# Exercise directions
Copy out, from the entries below, each line holding the string "earlier".

# Given data
*** Block opens ***
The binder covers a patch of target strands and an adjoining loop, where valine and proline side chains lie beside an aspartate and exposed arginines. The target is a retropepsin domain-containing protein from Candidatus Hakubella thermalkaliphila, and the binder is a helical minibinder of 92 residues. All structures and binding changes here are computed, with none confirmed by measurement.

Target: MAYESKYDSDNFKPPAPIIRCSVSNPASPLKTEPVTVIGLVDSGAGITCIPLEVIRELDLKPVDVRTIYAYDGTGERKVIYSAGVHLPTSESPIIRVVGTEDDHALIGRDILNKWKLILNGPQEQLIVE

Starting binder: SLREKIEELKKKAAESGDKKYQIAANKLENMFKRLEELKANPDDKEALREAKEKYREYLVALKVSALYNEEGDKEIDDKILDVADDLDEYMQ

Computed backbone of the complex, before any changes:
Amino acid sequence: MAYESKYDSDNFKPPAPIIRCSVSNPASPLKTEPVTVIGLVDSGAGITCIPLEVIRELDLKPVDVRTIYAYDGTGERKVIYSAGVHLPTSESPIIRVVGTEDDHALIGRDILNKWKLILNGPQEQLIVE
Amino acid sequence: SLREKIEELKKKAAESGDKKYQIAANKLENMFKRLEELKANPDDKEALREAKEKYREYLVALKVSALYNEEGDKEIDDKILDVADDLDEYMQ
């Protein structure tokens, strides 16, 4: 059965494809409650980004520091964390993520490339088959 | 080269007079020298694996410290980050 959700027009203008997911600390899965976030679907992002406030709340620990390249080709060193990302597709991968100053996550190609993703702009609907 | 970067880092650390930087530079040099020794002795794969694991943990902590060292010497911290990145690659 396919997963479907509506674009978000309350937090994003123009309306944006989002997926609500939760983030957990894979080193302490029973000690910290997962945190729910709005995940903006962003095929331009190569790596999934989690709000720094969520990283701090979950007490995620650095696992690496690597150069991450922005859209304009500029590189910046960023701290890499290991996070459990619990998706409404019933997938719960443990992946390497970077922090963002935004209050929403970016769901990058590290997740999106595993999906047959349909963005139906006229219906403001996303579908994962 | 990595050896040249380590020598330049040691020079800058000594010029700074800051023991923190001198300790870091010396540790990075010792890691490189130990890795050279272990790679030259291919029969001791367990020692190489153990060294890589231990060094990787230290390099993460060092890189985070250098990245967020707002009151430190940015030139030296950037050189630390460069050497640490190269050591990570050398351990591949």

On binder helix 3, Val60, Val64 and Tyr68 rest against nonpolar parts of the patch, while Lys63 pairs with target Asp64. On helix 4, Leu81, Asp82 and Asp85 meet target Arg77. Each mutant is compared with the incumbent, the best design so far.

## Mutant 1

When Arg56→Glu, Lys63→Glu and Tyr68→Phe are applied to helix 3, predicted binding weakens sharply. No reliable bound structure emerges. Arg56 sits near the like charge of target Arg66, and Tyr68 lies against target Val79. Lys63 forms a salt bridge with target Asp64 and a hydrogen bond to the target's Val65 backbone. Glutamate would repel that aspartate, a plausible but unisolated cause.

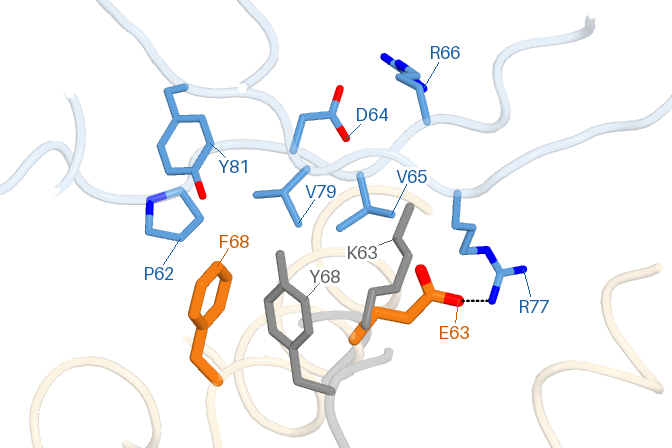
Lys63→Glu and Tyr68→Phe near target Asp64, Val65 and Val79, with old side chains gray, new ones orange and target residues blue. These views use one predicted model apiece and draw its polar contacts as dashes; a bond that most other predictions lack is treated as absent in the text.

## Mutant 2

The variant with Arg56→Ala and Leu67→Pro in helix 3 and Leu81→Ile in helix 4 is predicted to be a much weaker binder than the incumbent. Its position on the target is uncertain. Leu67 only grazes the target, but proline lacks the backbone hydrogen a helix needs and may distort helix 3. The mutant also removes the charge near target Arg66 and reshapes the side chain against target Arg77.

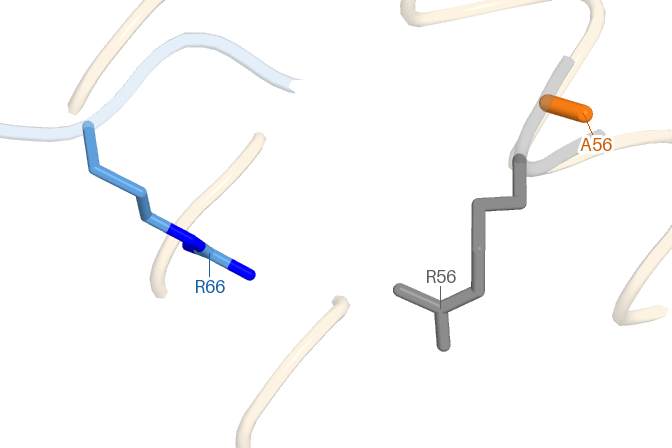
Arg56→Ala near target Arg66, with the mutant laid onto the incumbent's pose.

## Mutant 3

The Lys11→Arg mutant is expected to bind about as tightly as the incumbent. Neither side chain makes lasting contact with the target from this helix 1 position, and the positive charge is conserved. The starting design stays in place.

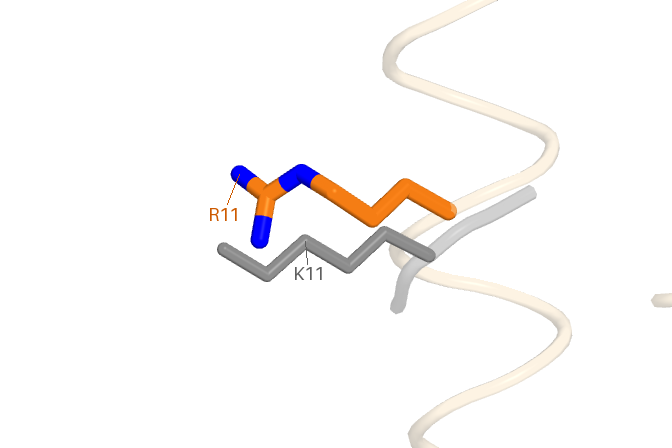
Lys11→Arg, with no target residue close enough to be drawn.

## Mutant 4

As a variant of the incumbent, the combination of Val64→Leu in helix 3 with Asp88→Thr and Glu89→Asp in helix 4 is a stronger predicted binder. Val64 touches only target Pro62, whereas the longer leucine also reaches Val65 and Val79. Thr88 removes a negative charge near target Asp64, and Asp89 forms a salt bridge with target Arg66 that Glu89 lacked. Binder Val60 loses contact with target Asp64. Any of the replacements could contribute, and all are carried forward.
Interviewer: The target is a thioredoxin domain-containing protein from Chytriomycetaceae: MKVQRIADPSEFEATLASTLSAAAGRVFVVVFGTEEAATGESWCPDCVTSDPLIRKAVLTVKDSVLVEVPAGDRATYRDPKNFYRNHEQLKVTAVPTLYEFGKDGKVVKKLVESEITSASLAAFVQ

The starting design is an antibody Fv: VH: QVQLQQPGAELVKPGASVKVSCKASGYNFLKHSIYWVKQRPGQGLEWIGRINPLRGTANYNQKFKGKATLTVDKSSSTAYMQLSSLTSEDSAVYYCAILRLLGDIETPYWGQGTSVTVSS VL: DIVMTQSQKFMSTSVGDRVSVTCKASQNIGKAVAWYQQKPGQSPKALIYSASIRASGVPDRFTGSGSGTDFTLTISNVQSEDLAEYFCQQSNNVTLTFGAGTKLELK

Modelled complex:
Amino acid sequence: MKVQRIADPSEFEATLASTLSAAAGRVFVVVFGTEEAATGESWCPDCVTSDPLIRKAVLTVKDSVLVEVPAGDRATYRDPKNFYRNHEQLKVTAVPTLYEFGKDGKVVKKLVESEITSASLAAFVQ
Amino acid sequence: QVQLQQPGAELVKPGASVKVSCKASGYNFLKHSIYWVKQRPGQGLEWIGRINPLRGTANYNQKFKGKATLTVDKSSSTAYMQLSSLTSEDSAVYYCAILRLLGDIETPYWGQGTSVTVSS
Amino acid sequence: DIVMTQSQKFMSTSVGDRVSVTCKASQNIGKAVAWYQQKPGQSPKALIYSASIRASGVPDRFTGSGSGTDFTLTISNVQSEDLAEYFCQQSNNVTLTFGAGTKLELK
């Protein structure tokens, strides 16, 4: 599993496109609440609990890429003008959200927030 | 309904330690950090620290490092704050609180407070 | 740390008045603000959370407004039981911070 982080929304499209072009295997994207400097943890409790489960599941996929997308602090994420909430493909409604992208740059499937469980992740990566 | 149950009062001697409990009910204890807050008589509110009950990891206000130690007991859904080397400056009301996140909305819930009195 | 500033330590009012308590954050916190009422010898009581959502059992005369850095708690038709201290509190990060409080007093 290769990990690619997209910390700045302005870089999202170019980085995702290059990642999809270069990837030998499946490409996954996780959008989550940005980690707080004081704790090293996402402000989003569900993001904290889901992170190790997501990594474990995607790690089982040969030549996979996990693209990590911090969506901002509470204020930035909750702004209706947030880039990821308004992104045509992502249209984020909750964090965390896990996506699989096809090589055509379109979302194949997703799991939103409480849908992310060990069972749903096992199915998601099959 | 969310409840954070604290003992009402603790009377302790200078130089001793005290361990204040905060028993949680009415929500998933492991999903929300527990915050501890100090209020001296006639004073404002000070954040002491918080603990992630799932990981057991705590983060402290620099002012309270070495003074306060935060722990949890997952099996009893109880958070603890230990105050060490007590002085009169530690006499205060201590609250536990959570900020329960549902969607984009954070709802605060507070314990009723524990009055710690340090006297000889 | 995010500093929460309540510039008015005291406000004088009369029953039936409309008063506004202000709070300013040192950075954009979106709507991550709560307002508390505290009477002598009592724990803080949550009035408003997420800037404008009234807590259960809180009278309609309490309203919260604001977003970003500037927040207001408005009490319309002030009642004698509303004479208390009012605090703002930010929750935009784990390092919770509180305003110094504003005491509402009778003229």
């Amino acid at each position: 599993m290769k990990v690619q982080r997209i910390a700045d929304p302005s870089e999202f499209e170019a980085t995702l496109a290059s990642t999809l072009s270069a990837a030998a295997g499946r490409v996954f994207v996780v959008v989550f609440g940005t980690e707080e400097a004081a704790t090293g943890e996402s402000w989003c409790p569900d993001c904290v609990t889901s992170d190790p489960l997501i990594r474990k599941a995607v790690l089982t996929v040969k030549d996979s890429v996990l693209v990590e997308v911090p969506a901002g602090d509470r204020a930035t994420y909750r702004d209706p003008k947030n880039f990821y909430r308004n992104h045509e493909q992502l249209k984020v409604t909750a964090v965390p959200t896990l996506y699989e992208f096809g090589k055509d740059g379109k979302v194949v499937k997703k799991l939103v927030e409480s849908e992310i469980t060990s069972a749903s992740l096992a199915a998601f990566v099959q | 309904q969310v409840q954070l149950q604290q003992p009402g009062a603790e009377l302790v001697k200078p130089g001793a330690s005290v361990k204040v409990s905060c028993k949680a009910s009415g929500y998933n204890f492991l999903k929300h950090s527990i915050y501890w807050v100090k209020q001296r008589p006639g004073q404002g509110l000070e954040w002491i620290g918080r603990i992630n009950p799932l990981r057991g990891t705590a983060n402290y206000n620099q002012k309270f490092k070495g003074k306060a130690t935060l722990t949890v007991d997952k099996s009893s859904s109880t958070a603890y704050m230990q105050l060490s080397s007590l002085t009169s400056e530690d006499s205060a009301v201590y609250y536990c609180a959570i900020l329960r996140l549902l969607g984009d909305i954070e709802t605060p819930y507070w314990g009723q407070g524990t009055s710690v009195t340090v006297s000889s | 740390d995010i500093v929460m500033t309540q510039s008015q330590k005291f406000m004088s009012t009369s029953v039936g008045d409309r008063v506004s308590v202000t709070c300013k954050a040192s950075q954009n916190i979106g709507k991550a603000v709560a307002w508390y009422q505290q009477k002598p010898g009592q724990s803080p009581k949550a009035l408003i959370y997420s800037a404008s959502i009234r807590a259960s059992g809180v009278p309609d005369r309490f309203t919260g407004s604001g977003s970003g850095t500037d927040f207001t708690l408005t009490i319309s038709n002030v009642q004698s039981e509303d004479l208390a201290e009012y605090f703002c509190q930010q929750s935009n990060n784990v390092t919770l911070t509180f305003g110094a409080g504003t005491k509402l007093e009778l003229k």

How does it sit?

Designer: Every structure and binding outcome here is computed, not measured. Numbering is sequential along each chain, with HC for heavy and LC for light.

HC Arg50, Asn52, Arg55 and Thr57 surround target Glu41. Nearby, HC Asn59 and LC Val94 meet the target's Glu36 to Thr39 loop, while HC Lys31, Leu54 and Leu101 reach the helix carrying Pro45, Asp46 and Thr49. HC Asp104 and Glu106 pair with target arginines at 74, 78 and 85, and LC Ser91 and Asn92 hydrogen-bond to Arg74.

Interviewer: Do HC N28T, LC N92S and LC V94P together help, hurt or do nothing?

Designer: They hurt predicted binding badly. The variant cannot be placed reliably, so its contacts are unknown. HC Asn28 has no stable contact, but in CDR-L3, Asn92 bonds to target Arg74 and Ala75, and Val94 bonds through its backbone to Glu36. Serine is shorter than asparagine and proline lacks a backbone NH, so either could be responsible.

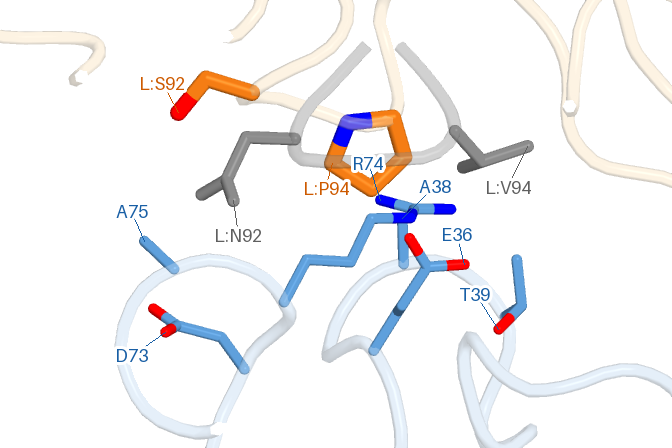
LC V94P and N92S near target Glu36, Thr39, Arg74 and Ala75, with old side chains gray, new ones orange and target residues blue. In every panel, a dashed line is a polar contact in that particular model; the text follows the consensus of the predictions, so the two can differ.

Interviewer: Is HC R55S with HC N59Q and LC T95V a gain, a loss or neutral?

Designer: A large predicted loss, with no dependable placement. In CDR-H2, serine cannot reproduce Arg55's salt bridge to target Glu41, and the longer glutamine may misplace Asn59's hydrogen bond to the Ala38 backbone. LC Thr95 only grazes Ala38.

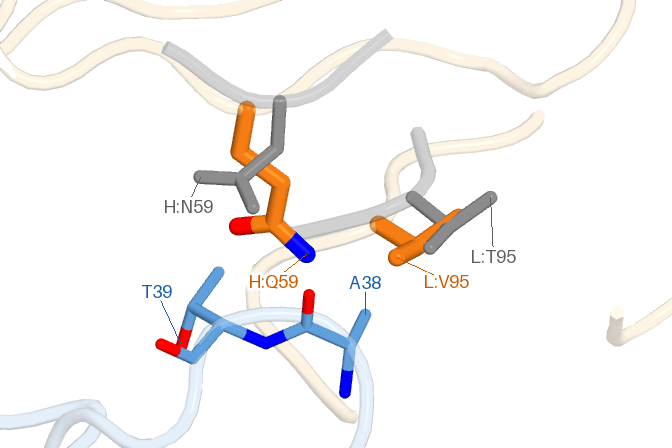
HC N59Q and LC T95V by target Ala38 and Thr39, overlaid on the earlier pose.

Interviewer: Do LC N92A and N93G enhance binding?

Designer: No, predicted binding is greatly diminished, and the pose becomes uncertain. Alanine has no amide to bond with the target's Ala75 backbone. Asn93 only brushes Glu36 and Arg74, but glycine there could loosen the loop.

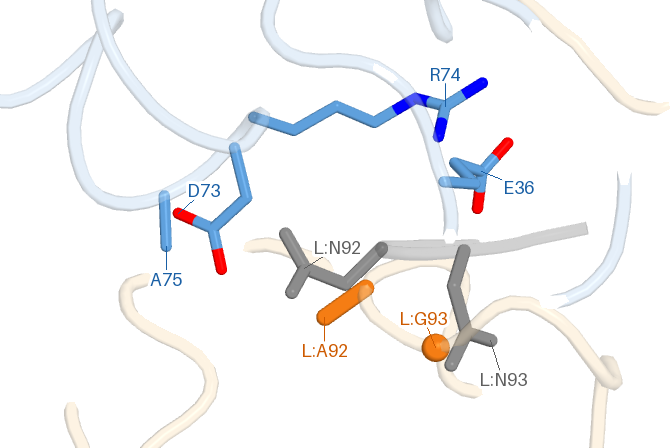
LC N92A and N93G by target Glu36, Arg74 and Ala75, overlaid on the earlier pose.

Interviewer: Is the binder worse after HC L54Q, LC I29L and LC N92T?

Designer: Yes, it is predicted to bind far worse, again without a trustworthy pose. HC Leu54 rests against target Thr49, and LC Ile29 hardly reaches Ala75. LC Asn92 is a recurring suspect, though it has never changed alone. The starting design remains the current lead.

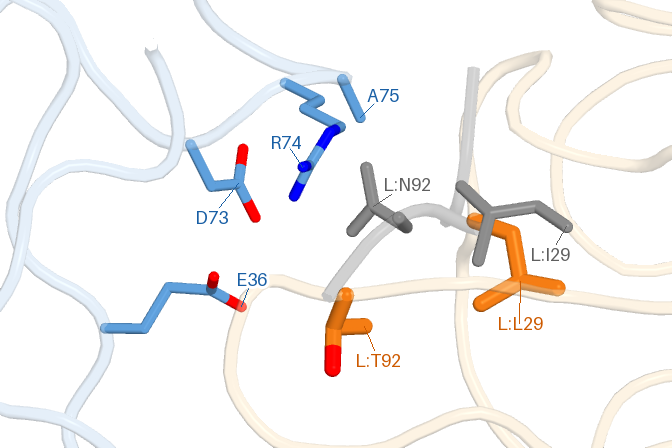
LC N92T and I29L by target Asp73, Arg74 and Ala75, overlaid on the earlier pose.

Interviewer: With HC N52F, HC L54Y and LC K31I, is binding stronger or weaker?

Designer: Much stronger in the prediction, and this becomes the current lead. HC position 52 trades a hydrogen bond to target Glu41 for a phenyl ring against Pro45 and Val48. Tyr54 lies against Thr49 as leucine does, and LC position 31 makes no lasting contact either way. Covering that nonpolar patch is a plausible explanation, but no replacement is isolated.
*** Block closes ***
# Exercise solution
HC N59Q and LC T95V by target Ala38 and Thr39, overlaid on the earlier pose.
LC N92A and N93G by target Glu36, Arg74 and Ala75, overlaid on the earlier pose.
LC N92T and I29L by target Asp73, Arg74 and Ala75, overlaid on the earlier pose.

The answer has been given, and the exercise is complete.